*** Records Section Begins ***

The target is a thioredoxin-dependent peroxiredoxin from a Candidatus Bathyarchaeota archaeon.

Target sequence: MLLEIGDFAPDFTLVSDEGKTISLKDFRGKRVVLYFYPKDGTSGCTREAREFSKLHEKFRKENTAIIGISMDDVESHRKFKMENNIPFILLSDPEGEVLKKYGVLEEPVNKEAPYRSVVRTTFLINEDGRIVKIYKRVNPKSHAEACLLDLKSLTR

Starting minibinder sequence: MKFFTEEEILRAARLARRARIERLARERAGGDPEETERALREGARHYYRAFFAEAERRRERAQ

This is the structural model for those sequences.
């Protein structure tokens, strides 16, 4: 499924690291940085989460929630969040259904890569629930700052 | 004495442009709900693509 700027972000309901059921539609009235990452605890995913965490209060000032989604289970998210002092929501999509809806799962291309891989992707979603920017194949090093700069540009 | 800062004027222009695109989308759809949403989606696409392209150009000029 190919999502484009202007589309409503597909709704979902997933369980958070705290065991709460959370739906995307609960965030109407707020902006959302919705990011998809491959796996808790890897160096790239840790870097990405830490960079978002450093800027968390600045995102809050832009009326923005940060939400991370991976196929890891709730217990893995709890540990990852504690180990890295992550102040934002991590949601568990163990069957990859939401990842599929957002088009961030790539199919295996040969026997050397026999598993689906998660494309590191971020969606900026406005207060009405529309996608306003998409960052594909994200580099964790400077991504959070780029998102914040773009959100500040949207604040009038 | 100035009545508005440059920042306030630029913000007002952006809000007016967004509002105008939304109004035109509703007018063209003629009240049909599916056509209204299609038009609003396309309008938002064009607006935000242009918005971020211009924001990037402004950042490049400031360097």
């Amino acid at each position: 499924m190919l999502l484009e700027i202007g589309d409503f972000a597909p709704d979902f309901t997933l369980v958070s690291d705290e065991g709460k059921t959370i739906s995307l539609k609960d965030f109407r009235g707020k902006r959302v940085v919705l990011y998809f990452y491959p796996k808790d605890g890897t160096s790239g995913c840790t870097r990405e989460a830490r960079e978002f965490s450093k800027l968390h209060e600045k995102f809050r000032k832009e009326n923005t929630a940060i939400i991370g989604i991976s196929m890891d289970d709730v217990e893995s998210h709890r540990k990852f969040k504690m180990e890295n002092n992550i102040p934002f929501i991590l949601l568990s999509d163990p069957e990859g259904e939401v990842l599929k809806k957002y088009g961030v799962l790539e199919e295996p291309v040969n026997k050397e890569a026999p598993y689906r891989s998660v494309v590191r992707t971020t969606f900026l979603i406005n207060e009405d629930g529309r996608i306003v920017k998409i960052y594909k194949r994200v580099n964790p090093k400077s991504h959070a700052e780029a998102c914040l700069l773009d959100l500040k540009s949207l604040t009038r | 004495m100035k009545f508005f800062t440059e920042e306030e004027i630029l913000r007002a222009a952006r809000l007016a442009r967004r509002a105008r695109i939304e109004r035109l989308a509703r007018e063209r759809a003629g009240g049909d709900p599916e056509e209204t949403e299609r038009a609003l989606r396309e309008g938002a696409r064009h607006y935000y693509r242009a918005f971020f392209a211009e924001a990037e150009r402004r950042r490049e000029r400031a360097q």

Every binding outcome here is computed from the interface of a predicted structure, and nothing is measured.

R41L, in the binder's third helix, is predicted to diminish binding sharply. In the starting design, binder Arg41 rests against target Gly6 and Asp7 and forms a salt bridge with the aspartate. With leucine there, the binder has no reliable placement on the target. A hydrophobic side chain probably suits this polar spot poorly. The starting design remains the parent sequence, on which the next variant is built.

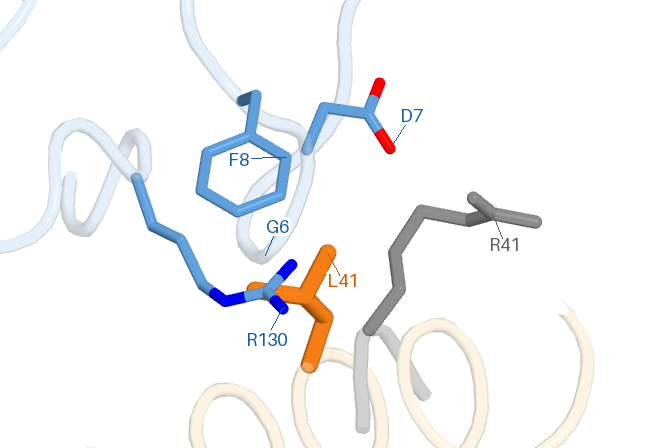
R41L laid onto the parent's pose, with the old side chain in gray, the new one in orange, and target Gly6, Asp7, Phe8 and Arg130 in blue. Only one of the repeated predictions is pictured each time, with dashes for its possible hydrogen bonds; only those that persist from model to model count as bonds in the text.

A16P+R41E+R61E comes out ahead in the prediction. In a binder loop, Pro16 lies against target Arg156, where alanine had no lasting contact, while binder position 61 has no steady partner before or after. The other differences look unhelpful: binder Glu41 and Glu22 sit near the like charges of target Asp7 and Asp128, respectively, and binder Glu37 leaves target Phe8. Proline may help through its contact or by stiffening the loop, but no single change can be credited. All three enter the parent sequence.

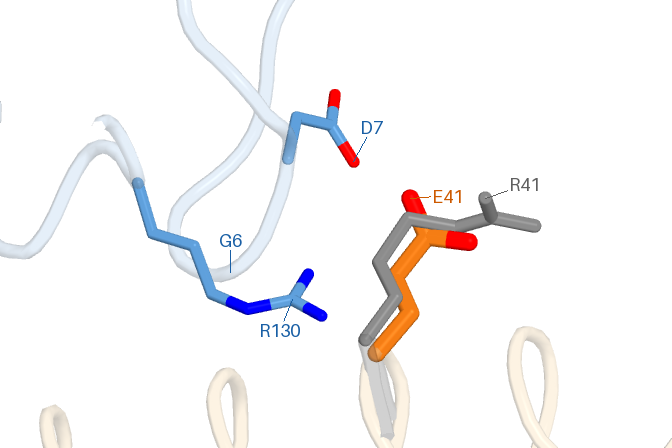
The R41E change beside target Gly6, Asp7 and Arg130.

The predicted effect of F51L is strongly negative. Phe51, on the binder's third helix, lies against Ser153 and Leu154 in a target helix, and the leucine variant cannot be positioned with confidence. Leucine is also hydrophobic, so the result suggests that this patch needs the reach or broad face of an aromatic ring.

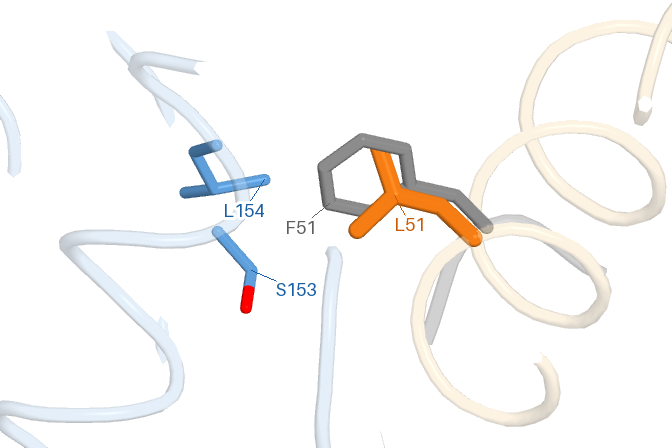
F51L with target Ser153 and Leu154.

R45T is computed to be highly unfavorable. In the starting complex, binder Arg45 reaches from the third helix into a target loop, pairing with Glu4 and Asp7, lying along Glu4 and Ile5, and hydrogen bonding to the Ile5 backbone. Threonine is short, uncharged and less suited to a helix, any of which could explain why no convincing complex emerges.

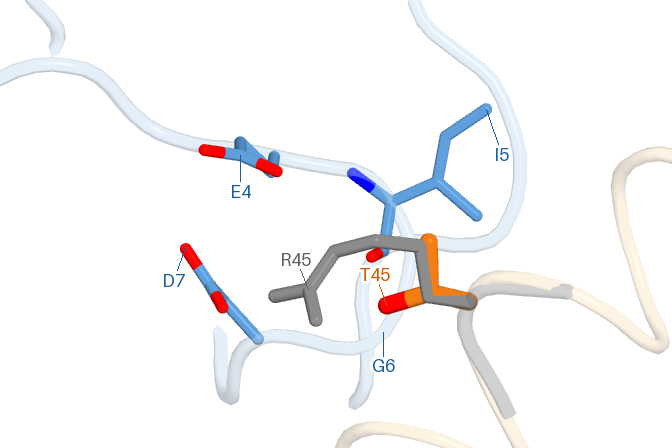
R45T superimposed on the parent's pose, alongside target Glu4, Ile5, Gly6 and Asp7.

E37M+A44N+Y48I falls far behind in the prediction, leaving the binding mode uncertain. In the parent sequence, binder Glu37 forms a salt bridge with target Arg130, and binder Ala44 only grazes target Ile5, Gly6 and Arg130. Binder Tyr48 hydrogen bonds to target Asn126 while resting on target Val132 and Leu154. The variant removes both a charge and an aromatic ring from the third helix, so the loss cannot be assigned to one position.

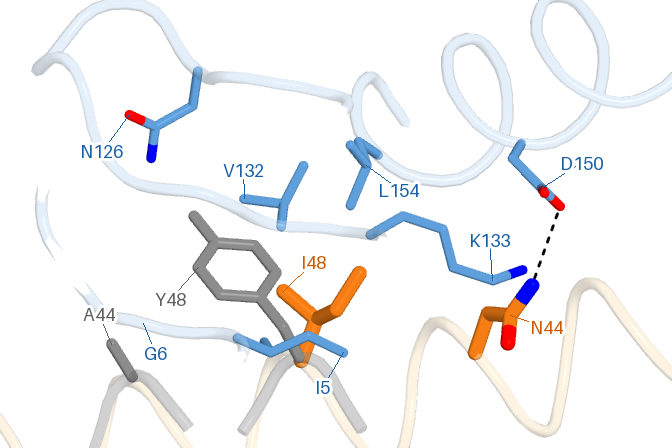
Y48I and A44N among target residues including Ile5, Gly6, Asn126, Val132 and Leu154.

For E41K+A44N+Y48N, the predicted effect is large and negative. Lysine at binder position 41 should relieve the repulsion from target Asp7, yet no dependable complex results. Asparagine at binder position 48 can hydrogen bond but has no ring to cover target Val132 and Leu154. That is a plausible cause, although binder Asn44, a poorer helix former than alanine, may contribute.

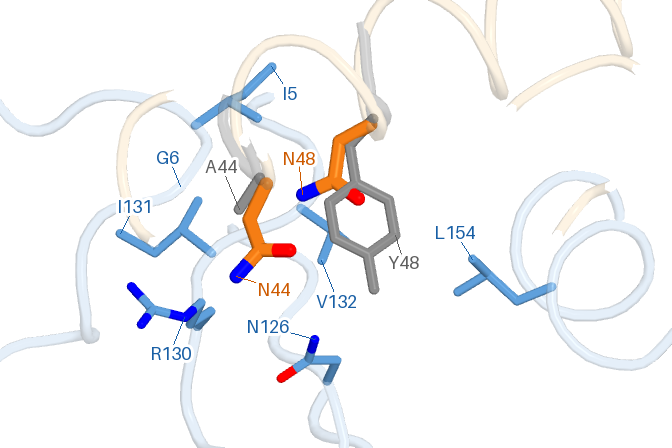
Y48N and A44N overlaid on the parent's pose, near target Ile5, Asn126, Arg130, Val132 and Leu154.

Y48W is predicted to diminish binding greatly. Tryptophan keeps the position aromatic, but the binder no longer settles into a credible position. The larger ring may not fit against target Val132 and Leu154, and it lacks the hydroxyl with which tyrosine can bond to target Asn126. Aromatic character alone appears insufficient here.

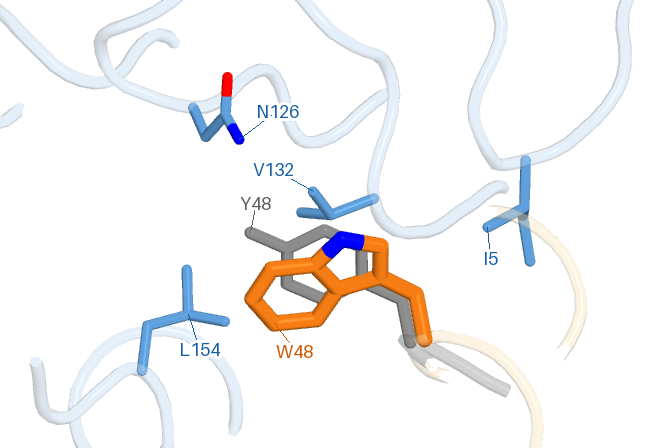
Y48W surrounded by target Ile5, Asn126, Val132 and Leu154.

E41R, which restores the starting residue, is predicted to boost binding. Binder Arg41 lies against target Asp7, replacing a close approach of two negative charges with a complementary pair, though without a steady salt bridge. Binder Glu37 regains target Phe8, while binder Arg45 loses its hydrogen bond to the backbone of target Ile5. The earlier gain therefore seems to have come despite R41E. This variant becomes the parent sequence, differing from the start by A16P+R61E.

*** Records Section Ends ***
*** Records Section Begins ***

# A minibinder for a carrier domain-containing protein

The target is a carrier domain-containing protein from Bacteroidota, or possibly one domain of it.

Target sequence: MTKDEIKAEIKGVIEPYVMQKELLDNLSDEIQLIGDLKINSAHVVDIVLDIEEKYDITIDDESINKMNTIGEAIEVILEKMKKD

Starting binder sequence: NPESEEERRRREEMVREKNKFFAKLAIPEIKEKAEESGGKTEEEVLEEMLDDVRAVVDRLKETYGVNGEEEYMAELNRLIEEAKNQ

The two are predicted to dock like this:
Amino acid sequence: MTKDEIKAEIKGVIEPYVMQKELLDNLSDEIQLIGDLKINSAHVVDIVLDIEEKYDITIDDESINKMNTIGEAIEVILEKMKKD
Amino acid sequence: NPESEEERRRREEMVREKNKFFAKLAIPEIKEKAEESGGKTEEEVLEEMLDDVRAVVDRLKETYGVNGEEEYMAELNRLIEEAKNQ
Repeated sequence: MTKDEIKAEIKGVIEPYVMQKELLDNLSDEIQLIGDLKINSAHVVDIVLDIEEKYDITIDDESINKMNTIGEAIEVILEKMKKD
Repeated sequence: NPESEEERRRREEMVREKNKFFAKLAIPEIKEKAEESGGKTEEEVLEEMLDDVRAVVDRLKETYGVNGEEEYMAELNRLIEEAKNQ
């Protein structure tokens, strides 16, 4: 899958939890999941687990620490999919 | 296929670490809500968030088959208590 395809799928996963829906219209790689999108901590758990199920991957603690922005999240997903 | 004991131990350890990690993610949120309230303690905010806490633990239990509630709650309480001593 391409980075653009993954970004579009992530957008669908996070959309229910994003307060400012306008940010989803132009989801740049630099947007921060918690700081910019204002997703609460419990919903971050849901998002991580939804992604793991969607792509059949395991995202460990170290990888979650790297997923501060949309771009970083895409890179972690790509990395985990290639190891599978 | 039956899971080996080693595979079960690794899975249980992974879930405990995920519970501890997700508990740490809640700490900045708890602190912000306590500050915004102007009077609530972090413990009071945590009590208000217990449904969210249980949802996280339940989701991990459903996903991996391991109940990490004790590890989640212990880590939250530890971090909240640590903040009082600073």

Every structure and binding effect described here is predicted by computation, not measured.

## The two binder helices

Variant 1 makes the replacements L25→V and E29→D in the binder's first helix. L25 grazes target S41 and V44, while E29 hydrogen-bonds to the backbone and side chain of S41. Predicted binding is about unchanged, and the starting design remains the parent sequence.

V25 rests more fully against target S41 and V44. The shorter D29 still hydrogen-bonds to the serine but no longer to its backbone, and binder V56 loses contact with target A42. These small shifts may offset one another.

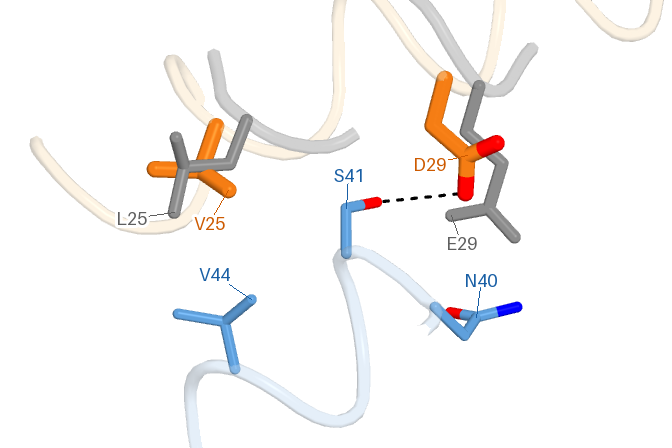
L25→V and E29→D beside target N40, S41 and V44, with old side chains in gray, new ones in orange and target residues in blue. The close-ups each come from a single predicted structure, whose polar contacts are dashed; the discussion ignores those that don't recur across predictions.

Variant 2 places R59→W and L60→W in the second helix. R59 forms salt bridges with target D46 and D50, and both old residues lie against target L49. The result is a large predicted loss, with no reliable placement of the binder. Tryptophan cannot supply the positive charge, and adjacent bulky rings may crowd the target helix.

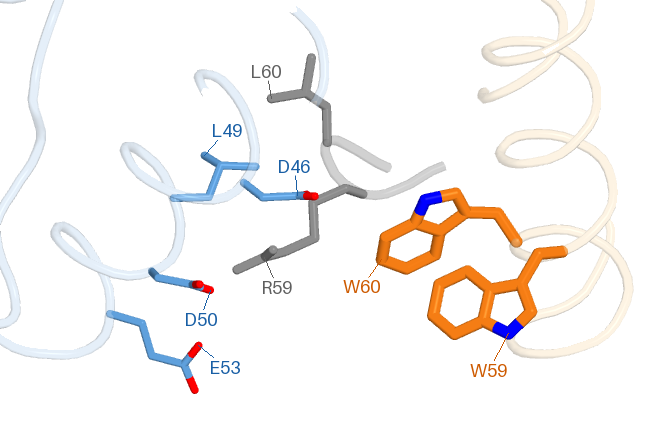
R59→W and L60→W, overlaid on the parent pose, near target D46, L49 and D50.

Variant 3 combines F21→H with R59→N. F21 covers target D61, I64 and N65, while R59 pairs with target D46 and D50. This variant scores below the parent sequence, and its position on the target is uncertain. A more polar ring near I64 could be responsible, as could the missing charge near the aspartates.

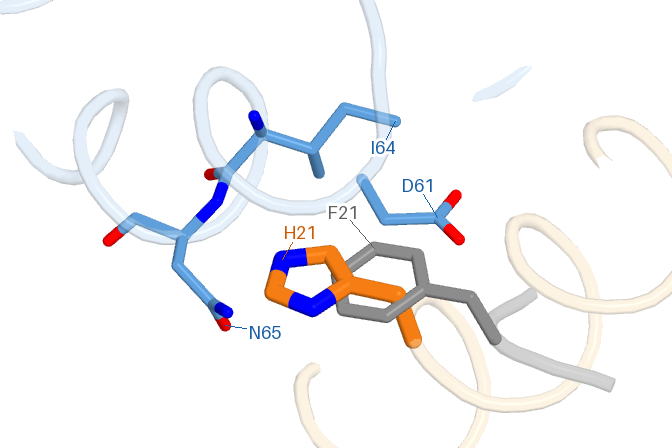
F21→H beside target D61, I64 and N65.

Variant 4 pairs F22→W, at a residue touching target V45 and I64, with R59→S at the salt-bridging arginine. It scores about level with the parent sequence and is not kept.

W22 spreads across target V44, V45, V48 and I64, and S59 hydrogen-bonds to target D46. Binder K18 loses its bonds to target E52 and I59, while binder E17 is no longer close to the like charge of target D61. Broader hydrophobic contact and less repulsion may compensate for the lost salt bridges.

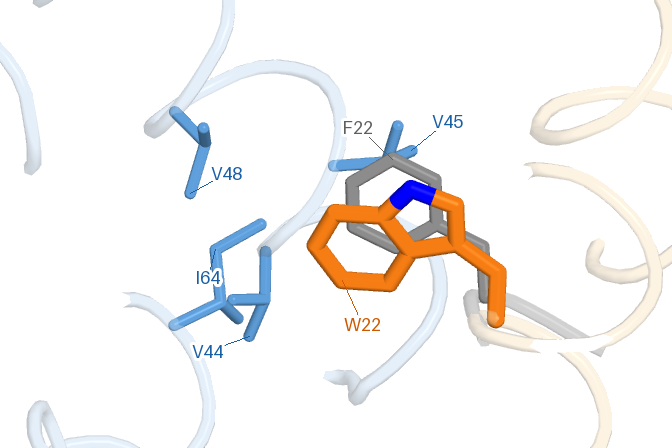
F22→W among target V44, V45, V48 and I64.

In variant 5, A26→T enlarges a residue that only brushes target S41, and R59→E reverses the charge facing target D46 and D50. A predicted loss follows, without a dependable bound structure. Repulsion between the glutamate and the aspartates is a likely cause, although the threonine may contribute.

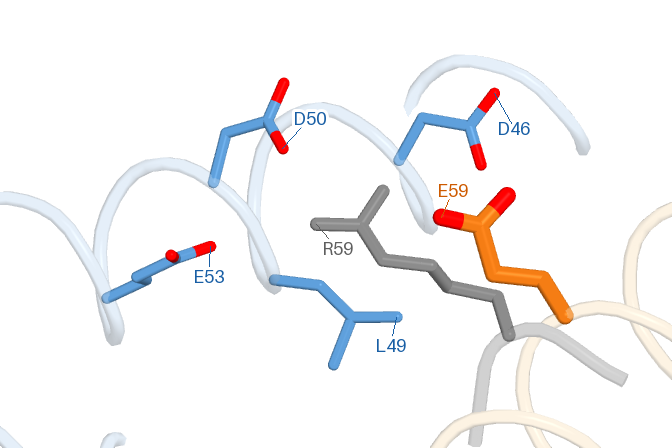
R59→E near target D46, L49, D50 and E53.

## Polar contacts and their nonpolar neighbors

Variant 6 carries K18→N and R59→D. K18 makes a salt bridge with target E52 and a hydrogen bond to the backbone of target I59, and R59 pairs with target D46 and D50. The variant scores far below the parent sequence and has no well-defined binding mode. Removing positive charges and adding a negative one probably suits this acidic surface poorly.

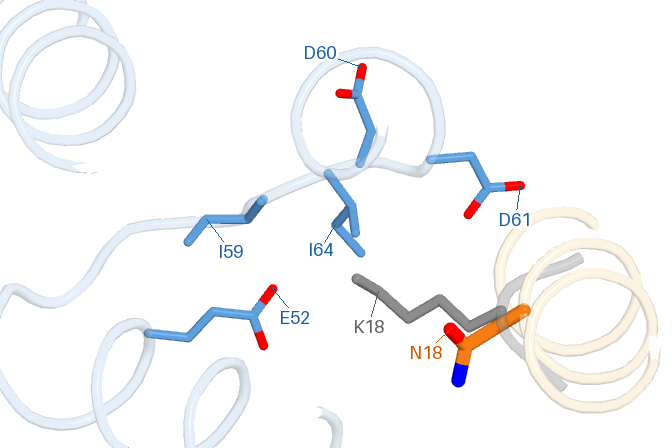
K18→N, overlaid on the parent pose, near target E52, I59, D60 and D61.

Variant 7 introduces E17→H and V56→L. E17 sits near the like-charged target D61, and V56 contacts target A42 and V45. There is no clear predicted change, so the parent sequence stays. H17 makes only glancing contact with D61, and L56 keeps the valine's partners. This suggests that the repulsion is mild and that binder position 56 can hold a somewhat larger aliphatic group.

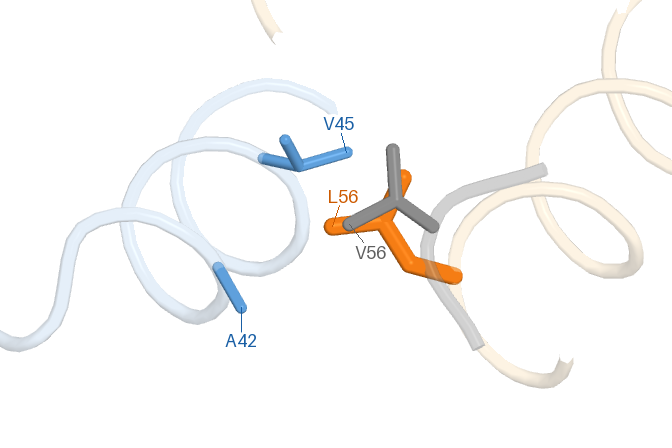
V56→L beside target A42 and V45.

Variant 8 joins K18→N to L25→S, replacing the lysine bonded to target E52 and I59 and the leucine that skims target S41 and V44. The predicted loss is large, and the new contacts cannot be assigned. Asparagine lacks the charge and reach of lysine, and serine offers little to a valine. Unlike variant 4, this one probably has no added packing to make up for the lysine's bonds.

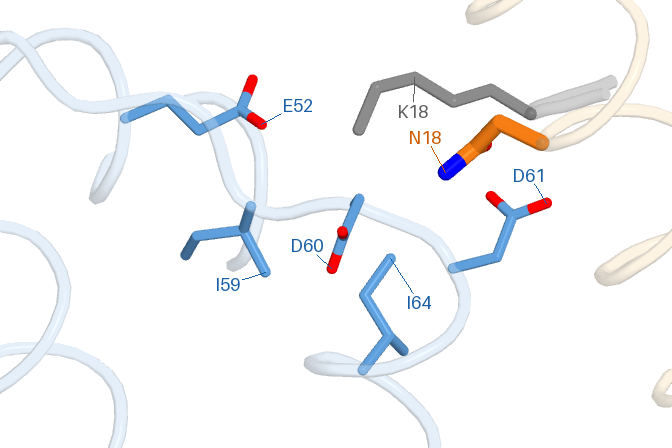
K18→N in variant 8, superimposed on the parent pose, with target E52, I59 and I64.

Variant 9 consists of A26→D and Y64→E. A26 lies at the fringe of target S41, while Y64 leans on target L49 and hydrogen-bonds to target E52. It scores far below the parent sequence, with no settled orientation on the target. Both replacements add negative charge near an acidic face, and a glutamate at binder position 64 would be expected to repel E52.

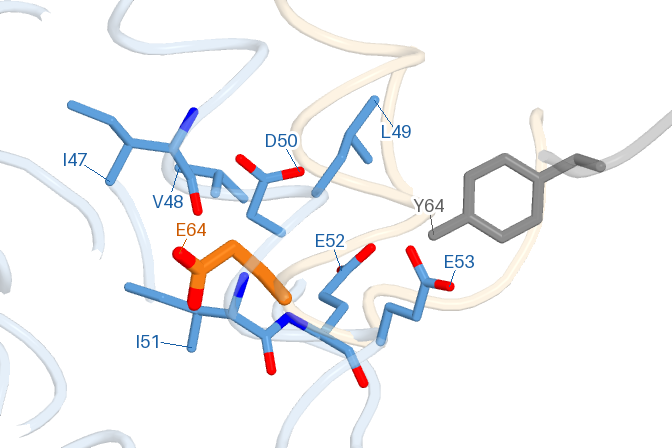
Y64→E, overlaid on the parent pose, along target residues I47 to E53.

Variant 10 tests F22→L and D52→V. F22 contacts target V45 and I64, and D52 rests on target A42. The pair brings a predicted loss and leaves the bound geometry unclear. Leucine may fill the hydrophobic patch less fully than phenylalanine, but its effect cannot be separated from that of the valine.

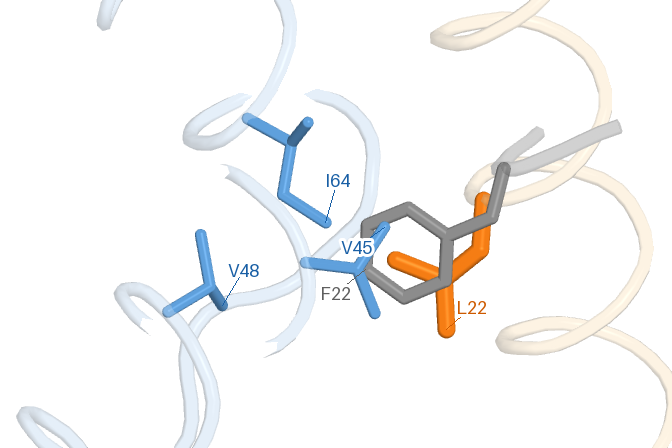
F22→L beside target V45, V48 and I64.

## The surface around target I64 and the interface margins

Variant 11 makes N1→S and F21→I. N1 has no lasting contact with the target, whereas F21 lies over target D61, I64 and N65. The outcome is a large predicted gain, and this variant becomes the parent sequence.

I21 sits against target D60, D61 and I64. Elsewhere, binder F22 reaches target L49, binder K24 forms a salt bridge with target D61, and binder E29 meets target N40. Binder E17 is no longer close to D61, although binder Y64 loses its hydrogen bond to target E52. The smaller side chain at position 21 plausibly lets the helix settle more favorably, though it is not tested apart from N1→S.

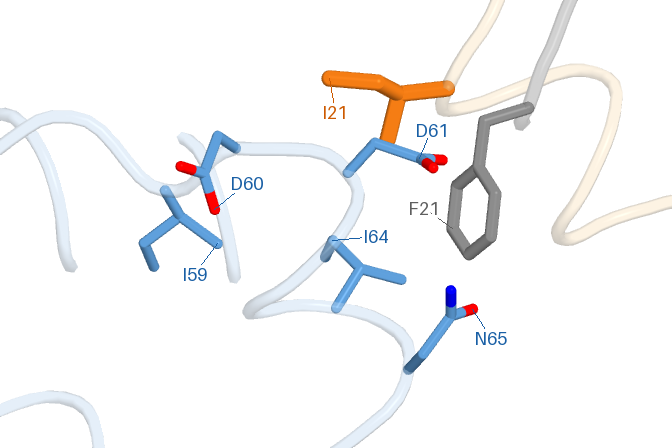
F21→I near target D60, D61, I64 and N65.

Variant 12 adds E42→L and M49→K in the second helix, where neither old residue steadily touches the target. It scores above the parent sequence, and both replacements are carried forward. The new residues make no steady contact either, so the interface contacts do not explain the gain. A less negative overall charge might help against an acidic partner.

*** Records Section Ends ***

_Your goal:_
Among the entries above, take the line with "F22→L beside target V45, V48 and I64.", the line with "Variant 12 adds", and all the lines between them, and restate them word for word without pictures.

_Exercise output:_
F22→L beside target V45, V48 and I64.

## The surface around target I64 and the interface margins

Variant 11 makes N1→S and F21→I. N1 has no lasting contact with the target, whereas F21 lies over target D61, I64 and N65. The outcome is a large predicted gain, and this variant becomes the parent sequence.

I21 sits against target D60, D61 and I64. Elsewhere, binder F22 reaches target L49, binder K24 forms a salt bridge with target D61, and binder E29 meets target N40. Binder E17 is no longer close to D61, although binder Y64 loses its hydrogen bond to target E52. The smaller side chain at position 21 plausibly lets the helix settle more favorably, though it is not tested apart from N1→S.

F21→I near target D60, D61, I64 and N65.

Variant 12 adds E42→L and M49→K in the second helix, where neither old residue steadily touches the target. It scores above the parent sequence, and both replacements are carried forward. The new residues make no steady contact either, so the interface contacts do not explain the gain. A less negative overall charge might help against an acidic partner.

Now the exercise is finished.